La prédiction de Nils Gilman se réalise : la guerre froide écologique est engagée
En septembre dernier, le futurologue et historien Nils Gilman anticipait dans nos colonnes l'émergence d'une nouvelle "guerre froide écologique". Ce conflit mondial devait opposer un axe des "pétro-États", mené par les États-Unis de Donald Trump, à un autre rassemblant les nations engagées dans la transition vers les énergies vertes, avec la Chine en figure de proue. À peine huit mois plus tard, l'expert spécialiste de la guerre froide assure que ses prédictions se confirment déjà de manière tangible.
Des événements géopolitiques qui valident la thèse
Nils Gilman détaille son diagnostic auprès de L'Express, pointant plusieurs développements récents qui accentuent la fracture mondiale. "Au cours des six derniers mois, plusieurs événements ont considérablement creusé le fossé entre les 'électro-États' verts, comme la Chine, et les 'pétro-États' bruns, menés par les États-Unis de Donald Trump", explique-t-il. Il cite notamment l'évincement du leadership vénézuélien par Washington en janvier, une manœuvre interprétée comme visant à faciliter l'acheminement du pétrole depuis le pays aux plus grandes réserves de l'hémisphère occidental.
Deux mois plus tard, l'administration Trump lançait une guerre de grande ampleur contre l'Iran. Pour Gilman, ces interventions géopolitiques s'inscrivent dans une stratégie plus large : "Les États-Unis tentent, en partie, d'aligner géopolitiquement les pays producteurs de pétrole, idéologiquement rebelles, sur le reste de la coalition des États producteurs de pétrole dirigée par les États-Unis, alors qu'ils intensifient leur guerre froide contre la Chine".
La fin de l'ordre libéral et le rôle crucial des puissances moyennes
Ces développements n'ont pas échappé aux observateurs internationaux. Le Premier ministre canadien, Mark Carney, déclarait récemment à Davos que l'ancien ordre international libéral était mort, laissant place à un nouvel ordre mondial post-libéral. Dans ce contexte, il a souligné la pression particulière qui pourrait s'exercer sur les "puissances moyennes", comme le Canada ou la France.
Nils Gilman abonde dans ce sens et va même plus loin dans son analyse. "Je suis d'accord avec lui, et j'irais même plus loin.
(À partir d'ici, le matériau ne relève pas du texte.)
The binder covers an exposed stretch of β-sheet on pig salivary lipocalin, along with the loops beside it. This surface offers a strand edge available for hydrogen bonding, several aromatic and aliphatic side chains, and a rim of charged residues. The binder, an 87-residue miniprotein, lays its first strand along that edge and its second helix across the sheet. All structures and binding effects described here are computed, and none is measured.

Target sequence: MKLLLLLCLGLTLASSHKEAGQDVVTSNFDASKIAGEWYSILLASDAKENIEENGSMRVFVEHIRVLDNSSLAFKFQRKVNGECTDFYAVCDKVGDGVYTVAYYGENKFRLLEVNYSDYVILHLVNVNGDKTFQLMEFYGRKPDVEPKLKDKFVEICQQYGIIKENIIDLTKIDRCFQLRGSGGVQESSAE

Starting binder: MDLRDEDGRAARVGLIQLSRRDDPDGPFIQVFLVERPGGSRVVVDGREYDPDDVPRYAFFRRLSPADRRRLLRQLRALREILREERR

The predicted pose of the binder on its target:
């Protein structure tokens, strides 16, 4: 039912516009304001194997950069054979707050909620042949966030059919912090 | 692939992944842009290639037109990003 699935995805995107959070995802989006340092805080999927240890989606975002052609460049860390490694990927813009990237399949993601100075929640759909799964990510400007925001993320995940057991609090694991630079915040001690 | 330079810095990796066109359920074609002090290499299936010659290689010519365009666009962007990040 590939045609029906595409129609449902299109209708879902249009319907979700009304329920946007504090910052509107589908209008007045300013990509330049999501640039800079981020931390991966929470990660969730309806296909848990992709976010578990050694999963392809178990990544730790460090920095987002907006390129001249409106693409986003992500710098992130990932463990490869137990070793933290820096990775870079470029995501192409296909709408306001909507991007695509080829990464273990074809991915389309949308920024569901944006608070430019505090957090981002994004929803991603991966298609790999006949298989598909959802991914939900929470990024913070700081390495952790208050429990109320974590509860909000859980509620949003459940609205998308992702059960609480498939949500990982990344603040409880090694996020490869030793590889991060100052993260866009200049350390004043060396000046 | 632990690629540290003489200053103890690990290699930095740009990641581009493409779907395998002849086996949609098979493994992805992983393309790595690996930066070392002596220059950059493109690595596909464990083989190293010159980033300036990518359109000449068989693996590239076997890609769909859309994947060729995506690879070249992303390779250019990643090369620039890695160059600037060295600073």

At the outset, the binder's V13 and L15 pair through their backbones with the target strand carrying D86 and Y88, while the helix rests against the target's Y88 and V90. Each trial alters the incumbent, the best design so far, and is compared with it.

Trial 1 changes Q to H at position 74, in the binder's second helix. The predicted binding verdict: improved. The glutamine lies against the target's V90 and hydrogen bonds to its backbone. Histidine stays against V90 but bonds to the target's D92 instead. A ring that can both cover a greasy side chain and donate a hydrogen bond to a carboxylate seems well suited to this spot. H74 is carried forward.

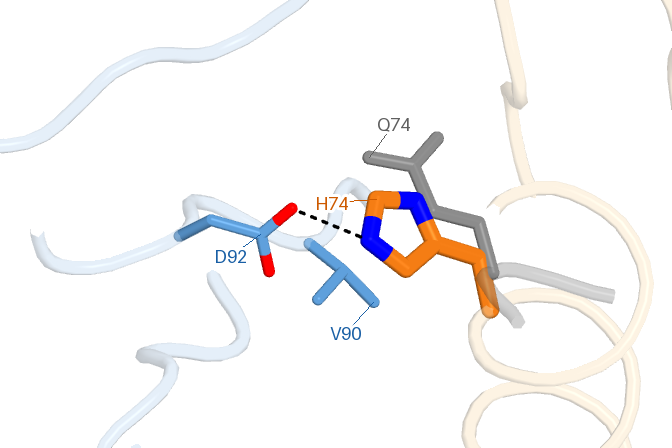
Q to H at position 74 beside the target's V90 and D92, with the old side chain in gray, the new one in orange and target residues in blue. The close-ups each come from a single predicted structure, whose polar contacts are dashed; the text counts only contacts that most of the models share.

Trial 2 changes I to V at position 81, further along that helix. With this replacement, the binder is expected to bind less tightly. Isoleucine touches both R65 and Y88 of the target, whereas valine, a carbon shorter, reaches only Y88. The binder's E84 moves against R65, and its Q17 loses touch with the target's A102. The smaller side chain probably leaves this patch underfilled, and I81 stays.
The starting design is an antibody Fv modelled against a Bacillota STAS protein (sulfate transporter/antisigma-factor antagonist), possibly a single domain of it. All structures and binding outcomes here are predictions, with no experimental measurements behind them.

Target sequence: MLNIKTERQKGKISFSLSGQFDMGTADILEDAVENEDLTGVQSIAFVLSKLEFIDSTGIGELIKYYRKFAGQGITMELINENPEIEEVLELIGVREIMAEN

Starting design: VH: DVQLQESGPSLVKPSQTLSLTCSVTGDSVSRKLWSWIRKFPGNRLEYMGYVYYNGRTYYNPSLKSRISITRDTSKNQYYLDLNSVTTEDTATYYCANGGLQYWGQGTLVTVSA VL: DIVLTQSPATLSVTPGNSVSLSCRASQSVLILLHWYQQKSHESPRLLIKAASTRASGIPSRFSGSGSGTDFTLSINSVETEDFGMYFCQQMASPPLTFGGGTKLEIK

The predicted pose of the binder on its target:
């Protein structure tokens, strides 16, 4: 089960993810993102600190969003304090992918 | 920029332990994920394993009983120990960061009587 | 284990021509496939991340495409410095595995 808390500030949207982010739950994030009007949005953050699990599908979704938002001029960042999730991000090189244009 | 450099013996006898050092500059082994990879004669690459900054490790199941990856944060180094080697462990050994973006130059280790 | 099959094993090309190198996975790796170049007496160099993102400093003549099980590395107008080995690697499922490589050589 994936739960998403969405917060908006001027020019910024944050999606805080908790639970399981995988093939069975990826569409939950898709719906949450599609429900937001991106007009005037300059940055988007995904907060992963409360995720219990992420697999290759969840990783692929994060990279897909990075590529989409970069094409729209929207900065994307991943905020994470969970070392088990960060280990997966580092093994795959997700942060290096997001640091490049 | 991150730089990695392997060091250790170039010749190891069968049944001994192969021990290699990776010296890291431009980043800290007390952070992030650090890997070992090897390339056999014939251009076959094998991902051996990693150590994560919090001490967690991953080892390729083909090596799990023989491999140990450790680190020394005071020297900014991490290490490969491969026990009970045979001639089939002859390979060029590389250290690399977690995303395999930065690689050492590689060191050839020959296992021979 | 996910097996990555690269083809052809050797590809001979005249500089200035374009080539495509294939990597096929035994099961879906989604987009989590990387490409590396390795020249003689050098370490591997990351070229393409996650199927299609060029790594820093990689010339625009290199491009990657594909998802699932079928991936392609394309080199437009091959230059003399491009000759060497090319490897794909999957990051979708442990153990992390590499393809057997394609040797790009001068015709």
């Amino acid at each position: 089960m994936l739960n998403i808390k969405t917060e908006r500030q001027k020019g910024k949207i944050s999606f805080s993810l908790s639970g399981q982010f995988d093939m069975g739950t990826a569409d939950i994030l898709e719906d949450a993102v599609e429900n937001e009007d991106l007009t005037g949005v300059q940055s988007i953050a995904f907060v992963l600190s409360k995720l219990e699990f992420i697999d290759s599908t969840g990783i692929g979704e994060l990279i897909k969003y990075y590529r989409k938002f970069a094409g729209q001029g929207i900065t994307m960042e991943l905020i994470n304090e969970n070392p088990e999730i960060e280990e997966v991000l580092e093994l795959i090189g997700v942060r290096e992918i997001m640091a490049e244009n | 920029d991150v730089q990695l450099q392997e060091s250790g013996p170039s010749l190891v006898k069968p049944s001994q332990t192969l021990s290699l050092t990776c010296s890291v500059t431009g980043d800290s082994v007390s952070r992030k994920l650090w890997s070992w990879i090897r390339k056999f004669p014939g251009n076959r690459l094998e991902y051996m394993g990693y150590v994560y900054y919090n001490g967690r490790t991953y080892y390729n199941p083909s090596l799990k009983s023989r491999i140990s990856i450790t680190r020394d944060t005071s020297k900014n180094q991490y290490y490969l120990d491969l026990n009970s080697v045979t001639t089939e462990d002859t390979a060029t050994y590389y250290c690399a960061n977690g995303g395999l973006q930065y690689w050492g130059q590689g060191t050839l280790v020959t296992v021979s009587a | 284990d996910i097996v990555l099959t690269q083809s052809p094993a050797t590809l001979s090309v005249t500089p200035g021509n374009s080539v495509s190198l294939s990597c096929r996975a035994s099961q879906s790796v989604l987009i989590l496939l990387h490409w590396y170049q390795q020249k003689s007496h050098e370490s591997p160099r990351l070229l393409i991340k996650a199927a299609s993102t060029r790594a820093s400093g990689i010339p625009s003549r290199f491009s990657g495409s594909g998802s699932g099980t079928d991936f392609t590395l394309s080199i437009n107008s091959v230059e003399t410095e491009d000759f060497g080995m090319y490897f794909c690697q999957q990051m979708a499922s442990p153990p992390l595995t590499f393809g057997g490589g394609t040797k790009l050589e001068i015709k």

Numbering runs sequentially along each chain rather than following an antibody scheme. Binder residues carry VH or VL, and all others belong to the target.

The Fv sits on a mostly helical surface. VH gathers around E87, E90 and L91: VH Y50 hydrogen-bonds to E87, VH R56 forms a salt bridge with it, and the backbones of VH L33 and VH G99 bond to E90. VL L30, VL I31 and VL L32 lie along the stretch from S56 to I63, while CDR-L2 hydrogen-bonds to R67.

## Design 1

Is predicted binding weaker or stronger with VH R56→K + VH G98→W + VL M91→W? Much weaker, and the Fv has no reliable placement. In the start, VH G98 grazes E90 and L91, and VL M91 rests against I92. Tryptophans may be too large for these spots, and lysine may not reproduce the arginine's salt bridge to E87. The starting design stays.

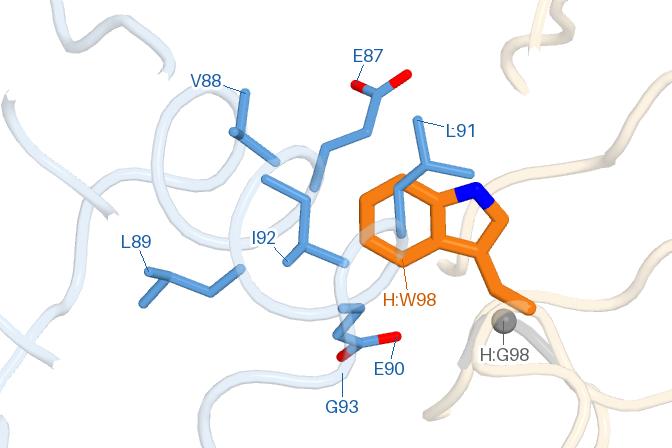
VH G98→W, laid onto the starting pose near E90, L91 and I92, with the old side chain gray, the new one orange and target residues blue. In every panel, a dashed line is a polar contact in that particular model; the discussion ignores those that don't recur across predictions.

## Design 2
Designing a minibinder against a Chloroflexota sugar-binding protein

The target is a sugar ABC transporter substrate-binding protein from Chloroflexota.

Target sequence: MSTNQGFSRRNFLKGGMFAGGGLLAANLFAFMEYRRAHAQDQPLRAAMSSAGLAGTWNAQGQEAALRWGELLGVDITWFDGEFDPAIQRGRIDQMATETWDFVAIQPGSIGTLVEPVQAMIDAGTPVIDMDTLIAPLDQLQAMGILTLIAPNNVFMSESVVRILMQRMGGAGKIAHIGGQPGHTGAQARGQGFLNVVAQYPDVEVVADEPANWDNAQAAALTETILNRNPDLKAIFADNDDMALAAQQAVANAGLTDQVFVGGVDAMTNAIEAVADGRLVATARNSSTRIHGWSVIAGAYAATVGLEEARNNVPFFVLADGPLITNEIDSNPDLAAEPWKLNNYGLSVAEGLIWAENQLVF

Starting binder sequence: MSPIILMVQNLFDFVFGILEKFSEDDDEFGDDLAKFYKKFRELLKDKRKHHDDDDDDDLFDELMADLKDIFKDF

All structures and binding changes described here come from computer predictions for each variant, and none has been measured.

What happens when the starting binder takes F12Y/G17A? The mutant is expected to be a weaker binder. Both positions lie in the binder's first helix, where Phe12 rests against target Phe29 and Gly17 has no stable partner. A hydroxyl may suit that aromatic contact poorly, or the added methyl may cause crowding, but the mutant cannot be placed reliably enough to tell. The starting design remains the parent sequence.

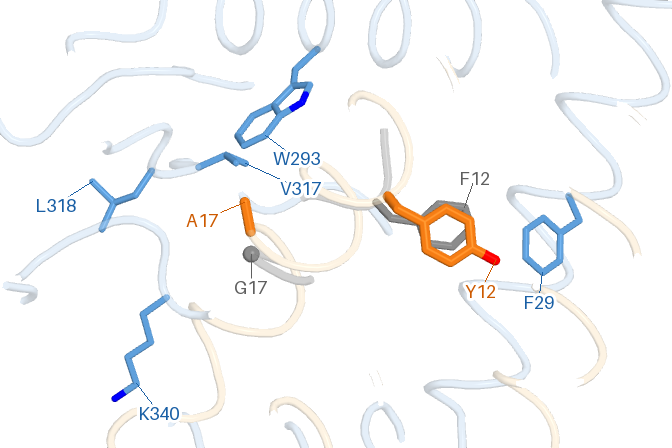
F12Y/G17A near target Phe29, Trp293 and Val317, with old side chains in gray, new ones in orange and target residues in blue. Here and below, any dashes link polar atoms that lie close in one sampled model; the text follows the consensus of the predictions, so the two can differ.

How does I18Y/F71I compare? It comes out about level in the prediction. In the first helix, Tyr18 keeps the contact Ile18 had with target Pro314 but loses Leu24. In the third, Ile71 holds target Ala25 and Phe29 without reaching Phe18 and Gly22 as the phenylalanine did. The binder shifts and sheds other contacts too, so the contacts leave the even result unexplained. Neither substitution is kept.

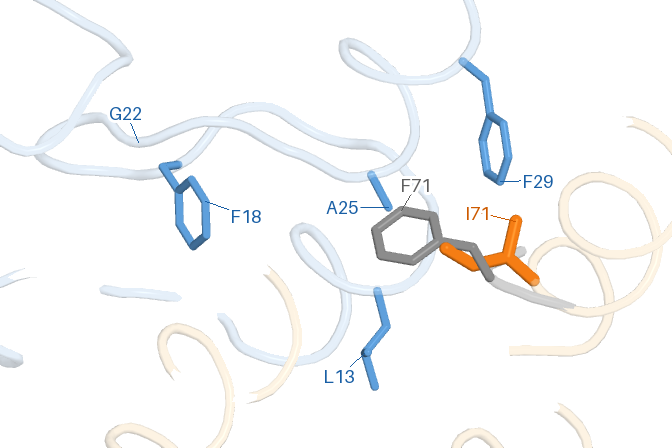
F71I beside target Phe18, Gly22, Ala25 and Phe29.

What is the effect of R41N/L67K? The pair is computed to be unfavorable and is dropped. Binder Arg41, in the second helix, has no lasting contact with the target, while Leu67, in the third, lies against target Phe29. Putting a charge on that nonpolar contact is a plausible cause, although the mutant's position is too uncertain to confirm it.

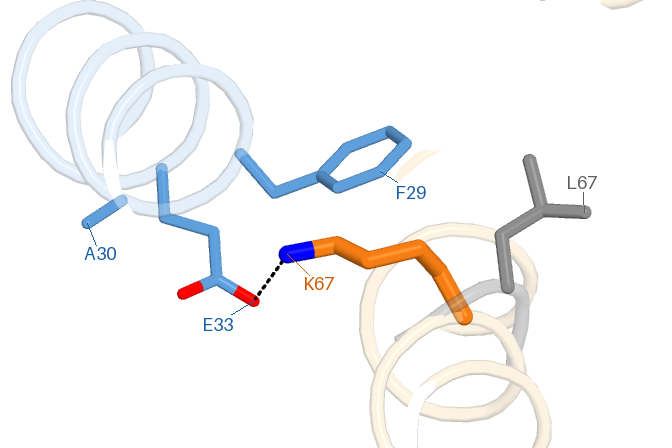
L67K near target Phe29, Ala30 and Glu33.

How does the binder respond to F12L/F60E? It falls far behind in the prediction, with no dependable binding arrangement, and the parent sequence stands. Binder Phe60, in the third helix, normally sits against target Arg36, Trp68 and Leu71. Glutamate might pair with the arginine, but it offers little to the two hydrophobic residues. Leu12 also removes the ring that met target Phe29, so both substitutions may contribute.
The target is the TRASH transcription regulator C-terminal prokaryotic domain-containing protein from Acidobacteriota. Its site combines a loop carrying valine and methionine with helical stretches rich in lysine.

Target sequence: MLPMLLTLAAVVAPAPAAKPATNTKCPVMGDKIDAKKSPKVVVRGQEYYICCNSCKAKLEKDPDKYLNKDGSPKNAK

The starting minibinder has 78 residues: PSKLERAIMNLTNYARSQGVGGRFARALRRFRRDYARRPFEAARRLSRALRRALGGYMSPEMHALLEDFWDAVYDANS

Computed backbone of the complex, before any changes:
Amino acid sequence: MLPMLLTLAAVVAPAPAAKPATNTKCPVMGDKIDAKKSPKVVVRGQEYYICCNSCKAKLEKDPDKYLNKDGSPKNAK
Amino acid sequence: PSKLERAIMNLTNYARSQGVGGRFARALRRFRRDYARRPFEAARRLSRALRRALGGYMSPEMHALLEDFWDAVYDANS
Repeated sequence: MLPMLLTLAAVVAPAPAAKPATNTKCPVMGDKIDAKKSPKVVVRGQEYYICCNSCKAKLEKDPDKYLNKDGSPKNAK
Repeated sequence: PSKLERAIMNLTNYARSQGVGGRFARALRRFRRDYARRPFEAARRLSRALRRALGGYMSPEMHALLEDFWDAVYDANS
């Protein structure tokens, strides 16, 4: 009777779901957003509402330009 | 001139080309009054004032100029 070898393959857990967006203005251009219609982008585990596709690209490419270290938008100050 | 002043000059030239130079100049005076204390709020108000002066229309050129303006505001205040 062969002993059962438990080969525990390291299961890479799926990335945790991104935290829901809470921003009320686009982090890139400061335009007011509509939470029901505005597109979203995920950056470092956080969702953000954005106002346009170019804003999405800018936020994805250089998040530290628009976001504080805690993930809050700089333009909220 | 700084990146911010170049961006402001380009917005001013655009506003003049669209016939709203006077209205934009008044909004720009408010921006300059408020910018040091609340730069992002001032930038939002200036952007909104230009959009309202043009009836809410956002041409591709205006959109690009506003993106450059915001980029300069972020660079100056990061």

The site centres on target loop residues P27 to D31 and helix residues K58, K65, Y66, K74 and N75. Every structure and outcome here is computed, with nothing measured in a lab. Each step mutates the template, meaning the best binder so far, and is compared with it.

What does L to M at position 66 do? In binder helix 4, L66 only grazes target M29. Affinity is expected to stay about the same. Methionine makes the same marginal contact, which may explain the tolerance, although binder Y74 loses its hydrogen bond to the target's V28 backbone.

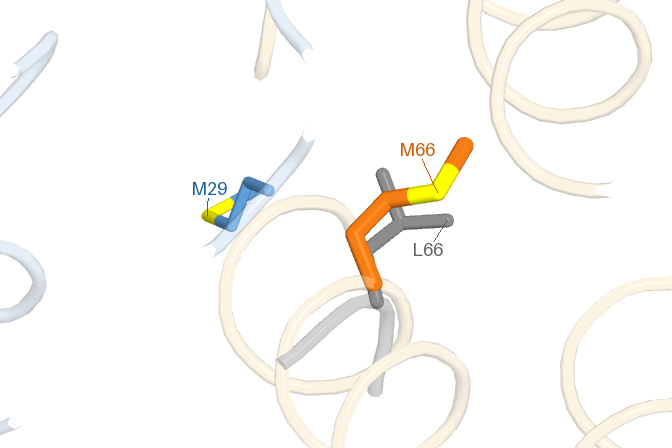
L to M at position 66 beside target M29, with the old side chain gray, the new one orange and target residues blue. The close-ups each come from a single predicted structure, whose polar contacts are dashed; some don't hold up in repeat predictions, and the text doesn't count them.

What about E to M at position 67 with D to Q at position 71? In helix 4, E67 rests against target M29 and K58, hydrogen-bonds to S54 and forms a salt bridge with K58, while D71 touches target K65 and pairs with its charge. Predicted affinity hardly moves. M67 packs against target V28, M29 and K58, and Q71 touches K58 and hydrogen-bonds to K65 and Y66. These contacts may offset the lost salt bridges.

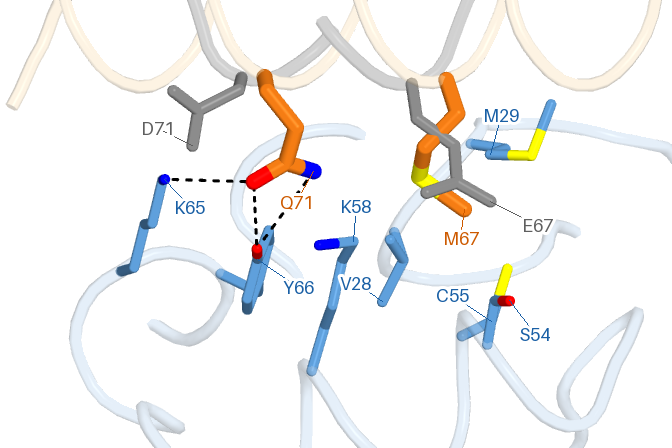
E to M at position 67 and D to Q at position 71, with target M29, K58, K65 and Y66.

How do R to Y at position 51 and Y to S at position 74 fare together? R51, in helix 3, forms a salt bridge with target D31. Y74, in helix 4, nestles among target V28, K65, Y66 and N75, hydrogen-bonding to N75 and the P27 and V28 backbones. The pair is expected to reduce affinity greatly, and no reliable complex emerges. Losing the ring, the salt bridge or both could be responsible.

À mon sens, ce sont ces puissances moyennes qui détermineront si ce sont les États pétroliers ou les États verts qui remporteront cette guerre froide écologique", affirme-t-il avec conviction. Selon lui, ces nations, dont la France fait partie, disposent d'une influence décisive pour arbitrer ce conflit planétaire.
Une fracture mondiale qui se substitue aux anciens clivages
Lors d'un précédent échange, Nils Gilman expliquait que la ligne de fracture principale divisant le monde ne se situait plus entre démocraties et autocraties, mais bien entre les pays engagés dans la transition écologique et les pétro-États. Cette vision semble aujourd'hui se matérialiser à travers les tensions géopolitiques observées.
Le futurologue insiste sur le caractère déjà opérationnel de cette nouvelle guerre froide. "Vous êtes désormais convaincu que celle-ci est déjà en train de se produire", lui fait-on remarquer. Sa réponse est sans équivoque : les événements récents confirment que la bataille pour l'avenir énergétique de la planète est bel et bien engagée, avec des implications stratégiques majeures pour l'ensemble de la communauté internationale.
Dans ce conflit naissant, la position des puissances moyennes apparaît donc comme un élément déterminant. Leur capacité à influencer les équilibres mondiaux, leurs choix politiques en matière énergétique et leurs alliances diplomatiques pourraient bien décider de l'issue de cette guerre froide écologique dont les contours se précisent mois après mois.